■ PROVIDED INFORMATION ■
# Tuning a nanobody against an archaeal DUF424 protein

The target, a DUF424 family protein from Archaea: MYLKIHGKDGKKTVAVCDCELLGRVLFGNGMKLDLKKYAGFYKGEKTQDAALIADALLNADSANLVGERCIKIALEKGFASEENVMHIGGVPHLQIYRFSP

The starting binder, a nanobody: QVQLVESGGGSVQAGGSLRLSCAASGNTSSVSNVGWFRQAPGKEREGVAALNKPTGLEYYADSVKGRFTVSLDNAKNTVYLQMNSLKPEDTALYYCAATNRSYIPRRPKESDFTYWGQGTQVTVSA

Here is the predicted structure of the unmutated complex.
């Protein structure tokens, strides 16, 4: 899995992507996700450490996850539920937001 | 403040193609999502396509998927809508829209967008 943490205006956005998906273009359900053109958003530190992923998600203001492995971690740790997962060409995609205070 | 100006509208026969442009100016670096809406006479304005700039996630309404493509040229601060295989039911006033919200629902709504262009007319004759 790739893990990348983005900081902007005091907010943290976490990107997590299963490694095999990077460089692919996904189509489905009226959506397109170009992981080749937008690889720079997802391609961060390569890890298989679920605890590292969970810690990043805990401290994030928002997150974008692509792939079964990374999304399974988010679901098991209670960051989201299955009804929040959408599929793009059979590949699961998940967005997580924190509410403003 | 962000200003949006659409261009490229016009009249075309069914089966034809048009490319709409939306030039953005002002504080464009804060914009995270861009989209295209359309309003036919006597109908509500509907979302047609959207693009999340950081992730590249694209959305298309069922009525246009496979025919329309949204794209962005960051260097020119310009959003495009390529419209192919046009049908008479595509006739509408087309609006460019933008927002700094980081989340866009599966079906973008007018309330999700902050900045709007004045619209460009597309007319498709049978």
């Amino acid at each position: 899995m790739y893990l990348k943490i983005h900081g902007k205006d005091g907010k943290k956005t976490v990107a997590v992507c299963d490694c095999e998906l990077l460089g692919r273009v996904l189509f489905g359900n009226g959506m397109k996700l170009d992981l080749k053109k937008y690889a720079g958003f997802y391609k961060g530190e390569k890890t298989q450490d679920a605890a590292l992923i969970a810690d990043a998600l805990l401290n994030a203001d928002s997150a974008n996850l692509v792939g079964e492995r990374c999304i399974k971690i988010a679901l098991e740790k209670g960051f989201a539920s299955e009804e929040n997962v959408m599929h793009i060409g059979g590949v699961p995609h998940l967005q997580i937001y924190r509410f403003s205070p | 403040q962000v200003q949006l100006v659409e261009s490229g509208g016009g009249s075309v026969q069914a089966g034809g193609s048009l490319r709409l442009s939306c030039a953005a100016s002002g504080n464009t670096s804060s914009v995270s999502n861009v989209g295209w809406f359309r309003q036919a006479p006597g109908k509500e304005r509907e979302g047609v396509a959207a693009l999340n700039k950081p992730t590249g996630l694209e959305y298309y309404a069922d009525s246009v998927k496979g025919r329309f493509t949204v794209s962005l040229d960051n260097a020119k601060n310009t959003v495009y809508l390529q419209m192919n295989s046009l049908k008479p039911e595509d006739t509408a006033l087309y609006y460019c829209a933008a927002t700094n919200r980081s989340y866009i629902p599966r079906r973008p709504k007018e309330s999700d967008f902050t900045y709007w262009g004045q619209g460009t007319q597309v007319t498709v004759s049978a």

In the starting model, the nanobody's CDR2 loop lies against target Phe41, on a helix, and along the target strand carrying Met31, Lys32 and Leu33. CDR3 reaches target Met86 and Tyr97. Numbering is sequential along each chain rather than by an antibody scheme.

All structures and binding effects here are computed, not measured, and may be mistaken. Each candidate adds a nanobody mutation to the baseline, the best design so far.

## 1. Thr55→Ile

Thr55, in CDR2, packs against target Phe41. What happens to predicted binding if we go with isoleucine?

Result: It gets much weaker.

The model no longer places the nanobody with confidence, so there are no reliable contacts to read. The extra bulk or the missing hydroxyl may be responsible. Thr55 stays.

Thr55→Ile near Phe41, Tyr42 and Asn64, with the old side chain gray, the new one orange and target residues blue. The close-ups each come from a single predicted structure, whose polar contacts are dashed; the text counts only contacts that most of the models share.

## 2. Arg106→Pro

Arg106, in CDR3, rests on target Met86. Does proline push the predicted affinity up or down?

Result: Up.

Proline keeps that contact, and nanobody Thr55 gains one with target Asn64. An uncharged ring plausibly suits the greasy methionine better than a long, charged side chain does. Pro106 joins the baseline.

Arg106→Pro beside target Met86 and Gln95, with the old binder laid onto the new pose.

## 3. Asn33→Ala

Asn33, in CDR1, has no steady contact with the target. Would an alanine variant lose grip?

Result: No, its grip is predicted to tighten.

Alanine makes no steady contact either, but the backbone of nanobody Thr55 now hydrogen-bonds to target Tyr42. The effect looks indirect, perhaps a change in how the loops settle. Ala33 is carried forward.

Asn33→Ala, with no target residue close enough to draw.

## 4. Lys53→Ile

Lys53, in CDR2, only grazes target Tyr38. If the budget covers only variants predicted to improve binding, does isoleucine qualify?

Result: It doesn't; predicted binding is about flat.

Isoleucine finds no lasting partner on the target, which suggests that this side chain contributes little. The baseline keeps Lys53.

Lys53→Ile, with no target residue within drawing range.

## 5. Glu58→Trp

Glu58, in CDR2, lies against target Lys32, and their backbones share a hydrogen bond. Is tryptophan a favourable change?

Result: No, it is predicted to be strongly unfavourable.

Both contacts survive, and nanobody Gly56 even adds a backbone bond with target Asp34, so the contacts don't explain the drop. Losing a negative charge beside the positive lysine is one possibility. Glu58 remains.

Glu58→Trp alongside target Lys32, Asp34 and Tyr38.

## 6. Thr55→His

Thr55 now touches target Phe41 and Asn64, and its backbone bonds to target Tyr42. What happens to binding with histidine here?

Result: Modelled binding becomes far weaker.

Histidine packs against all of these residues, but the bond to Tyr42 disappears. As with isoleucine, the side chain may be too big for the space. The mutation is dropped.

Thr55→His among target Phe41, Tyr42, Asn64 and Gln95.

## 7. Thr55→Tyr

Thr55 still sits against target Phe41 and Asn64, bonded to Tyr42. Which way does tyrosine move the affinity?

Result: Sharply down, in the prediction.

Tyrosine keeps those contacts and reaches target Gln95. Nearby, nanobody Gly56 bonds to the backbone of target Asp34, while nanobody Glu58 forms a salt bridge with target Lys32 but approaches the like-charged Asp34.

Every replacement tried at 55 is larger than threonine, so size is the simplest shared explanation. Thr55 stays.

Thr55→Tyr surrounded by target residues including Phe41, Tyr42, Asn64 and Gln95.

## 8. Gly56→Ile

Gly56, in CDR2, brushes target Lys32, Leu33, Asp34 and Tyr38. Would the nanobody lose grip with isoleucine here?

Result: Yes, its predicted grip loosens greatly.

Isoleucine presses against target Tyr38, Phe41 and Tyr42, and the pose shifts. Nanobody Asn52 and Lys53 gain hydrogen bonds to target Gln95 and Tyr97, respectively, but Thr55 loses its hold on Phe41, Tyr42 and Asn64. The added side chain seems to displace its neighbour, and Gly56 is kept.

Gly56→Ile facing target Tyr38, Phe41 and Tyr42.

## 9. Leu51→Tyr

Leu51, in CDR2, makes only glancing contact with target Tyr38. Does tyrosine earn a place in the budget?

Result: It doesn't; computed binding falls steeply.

■ TASK DETAILS ■
Search the entries above for "only". Show every line that has it.

■ TASK OUTPUT ■
Thr55→Ile near Phe41, Tyr42 and Asn64, with the old side chain gray, the new one orange and target residues blue. The close-ups each come from a single predicted structure, whose polar contacts are dashed; the text counts only contacts that most of the models share.
Lys53, in CDR2, only grazes target Tyr38. If the budget covers only variants predicted to improve binding, does isoleucine qualify?
Leu51, in CDR2, makes only glancing contact with target Tyr38. Does tyrosine earn a place in the budget?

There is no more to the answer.